El Papa Juan Pablo II en la encíclica Veritatis Splendor nos hace interpretar la verdad como “poder”. Es un poder que sobrepasa el carácter antitético respecto a la mentira.
De acuerdo a palabras del mismo Señor Jesucristo el conocimiento de la verdad nos hace libre, y a su vez la libertad es considerada por Jean Paul Sartre como “responsabilidad”, con lo que inferimos la coexistencia analógica de lo verdadero y lo responsable.

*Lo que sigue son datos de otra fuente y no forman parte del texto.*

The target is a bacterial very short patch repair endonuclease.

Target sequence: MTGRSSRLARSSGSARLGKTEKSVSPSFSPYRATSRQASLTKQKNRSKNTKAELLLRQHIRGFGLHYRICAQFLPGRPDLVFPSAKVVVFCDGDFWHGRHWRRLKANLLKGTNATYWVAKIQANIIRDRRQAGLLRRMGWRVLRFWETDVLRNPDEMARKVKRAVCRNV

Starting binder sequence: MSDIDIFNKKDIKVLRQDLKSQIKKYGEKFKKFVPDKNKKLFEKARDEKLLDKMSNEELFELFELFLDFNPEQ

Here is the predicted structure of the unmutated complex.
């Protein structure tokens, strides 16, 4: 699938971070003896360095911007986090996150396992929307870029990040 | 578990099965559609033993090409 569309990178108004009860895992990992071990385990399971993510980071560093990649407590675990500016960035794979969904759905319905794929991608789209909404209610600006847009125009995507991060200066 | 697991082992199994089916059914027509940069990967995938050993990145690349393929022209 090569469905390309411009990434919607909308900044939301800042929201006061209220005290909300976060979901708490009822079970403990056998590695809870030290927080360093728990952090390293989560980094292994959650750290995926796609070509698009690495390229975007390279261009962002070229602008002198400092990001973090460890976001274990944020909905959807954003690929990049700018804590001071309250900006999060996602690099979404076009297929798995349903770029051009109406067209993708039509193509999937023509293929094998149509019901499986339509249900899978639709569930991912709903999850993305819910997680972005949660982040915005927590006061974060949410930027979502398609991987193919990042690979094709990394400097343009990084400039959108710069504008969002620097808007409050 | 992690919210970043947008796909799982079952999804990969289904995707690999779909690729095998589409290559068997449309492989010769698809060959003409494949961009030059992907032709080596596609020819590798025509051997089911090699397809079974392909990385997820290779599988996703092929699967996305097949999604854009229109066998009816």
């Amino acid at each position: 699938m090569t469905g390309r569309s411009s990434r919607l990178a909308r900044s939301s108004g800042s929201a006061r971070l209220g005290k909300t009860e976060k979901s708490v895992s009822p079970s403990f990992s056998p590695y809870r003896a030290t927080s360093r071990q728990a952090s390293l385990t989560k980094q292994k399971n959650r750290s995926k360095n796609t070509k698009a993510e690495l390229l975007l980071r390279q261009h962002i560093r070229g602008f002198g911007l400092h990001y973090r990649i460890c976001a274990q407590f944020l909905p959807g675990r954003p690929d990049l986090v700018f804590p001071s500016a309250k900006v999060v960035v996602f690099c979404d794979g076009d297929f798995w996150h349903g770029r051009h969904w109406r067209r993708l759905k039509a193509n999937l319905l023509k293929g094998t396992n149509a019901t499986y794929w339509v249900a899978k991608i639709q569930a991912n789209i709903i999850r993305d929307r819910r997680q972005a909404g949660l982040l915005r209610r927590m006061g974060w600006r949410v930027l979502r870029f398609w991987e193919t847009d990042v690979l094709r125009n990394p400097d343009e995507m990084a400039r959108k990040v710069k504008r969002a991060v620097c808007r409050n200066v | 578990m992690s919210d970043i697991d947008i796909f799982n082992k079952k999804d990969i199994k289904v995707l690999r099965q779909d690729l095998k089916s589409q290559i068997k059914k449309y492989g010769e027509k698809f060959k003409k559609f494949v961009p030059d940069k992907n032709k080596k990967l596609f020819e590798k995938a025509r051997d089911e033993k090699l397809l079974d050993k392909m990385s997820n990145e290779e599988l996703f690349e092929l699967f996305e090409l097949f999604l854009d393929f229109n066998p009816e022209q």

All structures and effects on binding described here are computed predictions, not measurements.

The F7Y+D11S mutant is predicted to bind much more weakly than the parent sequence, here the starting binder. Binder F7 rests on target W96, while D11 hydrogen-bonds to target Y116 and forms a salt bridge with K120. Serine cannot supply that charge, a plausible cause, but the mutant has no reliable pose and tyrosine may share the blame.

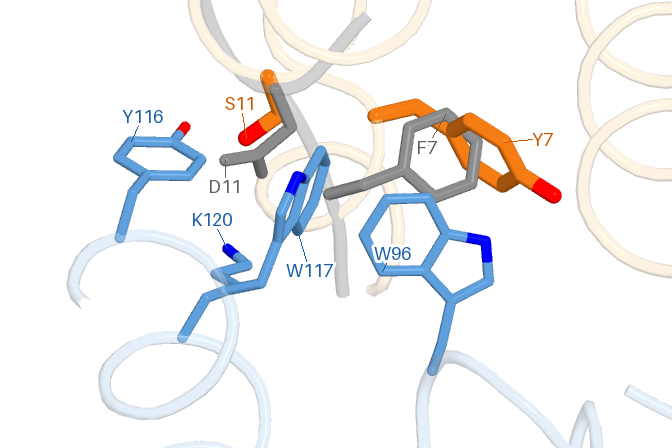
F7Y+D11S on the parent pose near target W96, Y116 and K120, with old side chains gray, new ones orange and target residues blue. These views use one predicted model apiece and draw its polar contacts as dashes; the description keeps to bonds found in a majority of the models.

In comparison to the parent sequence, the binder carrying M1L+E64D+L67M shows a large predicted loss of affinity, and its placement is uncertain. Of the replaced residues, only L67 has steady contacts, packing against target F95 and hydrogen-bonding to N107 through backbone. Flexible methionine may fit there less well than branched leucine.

A pesar de tener su valor intrínseco, la verdad debe abordarse y defenderse como tal. En una ocasión los discípulos de Charlles Spergeon, recordado como el príncipe de los predicadores ingleses, se acercaron a él para preguntarle por qué razón la gente se detenía a escuchar a los seguidores de otros predicadores falsos y no a ellos que sí predicaban la verdad. Spergeon le respondió: eso sucede por que ustedes predican la verdad como si fuera mentira y ellos predican mentira como si fuera verdad.
El empaque que contenga y transmita la verdad debe tener fondo y forma acorde con su contendido, de ahí la recomendación de San Agustín de Hipona: “No le creas al diablo aunque diga la verdad”. Claro, Satanás es el padre de mentira y quienes le honran reproduciendo sus perversidades, al igual que él también carecen de forma y fondo para ser portadores de la verdad.
Callar la verdad es tan pecaminoso como decir la mentira misma, como estableciera Cicerón: “La verdad se corrompe tanto con la mentira como con el silencio”.